→ **ACTIVITY**: In the data below, one line contains "Biochemist: And methionine 26 to arginine?" and a later one contains "Biochemist: And arginine 15 to tyrosine?". Print both, with every line between them, exactly and alone.

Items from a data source
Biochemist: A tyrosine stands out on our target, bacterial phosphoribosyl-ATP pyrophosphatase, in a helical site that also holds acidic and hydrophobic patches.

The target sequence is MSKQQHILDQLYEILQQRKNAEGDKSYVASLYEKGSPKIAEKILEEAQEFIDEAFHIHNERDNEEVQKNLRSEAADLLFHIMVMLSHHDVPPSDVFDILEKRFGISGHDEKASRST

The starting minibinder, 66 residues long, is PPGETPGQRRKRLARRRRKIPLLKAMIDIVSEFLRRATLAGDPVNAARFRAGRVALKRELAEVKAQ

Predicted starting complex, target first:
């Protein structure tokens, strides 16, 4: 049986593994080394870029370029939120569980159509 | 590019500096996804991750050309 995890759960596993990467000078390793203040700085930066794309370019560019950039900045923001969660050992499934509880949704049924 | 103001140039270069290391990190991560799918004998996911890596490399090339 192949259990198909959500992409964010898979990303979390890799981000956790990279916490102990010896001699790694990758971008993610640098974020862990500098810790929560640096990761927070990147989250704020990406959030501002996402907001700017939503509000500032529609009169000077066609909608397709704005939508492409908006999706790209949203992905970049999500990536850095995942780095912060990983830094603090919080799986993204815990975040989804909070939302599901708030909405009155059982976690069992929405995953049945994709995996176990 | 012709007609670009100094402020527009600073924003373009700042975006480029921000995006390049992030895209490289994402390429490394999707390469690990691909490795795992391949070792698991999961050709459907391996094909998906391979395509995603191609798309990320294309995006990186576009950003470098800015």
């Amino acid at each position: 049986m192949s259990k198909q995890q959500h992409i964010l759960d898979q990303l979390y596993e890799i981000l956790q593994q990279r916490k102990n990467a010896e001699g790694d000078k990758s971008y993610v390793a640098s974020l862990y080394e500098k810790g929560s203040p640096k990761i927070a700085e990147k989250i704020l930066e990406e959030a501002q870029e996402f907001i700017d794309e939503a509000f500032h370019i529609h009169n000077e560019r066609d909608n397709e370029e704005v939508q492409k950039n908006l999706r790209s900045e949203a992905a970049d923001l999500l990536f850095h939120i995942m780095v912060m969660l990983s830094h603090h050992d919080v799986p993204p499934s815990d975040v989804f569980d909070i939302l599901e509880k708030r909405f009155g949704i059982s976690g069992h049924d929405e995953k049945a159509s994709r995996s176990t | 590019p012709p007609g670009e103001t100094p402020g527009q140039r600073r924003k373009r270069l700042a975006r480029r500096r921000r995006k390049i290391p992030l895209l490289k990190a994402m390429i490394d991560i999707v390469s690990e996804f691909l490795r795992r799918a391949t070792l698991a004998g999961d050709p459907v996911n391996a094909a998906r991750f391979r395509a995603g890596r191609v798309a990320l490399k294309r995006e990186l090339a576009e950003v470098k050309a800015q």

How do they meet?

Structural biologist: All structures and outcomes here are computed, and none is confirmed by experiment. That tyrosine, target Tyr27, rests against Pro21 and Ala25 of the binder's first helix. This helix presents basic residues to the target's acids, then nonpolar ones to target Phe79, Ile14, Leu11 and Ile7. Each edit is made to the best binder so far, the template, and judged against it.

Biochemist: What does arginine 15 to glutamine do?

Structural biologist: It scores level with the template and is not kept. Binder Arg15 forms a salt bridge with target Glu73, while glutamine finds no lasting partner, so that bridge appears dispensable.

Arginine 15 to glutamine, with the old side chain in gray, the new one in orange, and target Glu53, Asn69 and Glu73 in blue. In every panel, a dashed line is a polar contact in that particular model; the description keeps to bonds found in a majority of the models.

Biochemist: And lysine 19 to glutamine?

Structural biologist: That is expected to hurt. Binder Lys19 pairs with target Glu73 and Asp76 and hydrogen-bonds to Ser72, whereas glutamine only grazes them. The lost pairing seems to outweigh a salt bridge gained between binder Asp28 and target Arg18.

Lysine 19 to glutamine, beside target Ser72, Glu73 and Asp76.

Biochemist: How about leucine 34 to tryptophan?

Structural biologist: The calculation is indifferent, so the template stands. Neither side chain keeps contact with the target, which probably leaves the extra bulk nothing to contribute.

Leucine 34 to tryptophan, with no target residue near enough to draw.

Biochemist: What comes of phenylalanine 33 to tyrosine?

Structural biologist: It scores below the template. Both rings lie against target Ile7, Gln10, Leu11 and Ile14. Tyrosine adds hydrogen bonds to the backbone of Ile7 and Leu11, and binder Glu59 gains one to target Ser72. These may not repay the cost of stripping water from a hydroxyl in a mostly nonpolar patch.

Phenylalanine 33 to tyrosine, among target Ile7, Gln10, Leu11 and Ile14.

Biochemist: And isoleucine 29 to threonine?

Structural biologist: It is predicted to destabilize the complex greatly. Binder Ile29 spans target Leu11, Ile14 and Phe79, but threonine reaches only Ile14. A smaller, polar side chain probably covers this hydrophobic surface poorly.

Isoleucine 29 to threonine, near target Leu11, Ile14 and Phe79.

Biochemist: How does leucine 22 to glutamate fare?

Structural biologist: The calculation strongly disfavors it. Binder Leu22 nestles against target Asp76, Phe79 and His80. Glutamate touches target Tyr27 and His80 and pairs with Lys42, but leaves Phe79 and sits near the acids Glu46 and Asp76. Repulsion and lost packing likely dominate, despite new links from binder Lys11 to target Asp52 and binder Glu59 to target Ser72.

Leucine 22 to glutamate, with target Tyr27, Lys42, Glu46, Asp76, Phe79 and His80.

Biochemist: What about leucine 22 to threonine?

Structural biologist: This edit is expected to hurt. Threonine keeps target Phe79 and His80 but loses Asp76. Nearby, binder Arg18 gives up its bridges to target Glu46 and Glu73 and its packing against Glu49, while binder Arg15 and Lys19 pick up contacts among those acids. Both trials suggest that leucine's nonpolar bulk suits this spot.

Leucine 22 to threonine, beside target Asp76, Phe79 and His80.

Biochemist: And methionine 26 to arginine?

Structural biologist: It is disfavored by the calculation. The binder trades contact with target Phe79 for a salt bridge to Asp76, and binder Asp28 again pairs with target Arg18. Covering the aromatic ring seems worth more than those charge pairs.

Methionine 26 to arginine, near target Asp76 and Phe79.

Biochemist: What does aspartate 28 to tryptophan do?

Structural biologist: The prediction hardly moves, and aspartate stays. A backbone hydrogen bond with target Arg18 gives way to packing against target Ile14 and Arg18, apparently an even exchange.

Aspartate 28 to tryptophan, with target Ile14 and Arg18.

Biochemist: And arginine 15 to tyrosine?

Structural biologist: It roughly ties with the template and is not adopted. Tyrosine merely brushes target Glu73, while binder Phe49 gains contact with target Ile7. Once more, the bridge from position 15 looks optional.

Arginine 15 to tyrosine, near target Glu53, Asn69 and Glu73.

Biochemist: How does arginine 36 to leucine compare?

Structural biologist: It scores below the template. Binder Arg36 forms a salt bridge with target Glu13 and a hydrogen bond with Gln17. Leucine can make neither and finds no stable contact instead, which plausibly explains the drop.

→ **RESULT**:
Biochemist: And methionine 26 to arginine?

Structural biologist: It is disfavored by the calculation. The binder trades contact with target Phe79 for a salt bridge to Asp76, and binder Asp28 again pairs with target Arg18. Covering the aromatic ring seems worth more than those charge pairs.

Methionine 26 to arginine, near target Asp76 and Phe79.

Biochemist: What does aspartate 28 to tryptophan do?

Structural biologist: The prediction hardly moves, and aspartate stays. A backbone hydrogen bond with target Arg18 gives way to packing against target Ile14 and Arg18, apparently an even exchange.

Aspartate 28 to tryptophan, with target Ile14 and Arg18.

Biochemist: And arginine 15 to tyrosine?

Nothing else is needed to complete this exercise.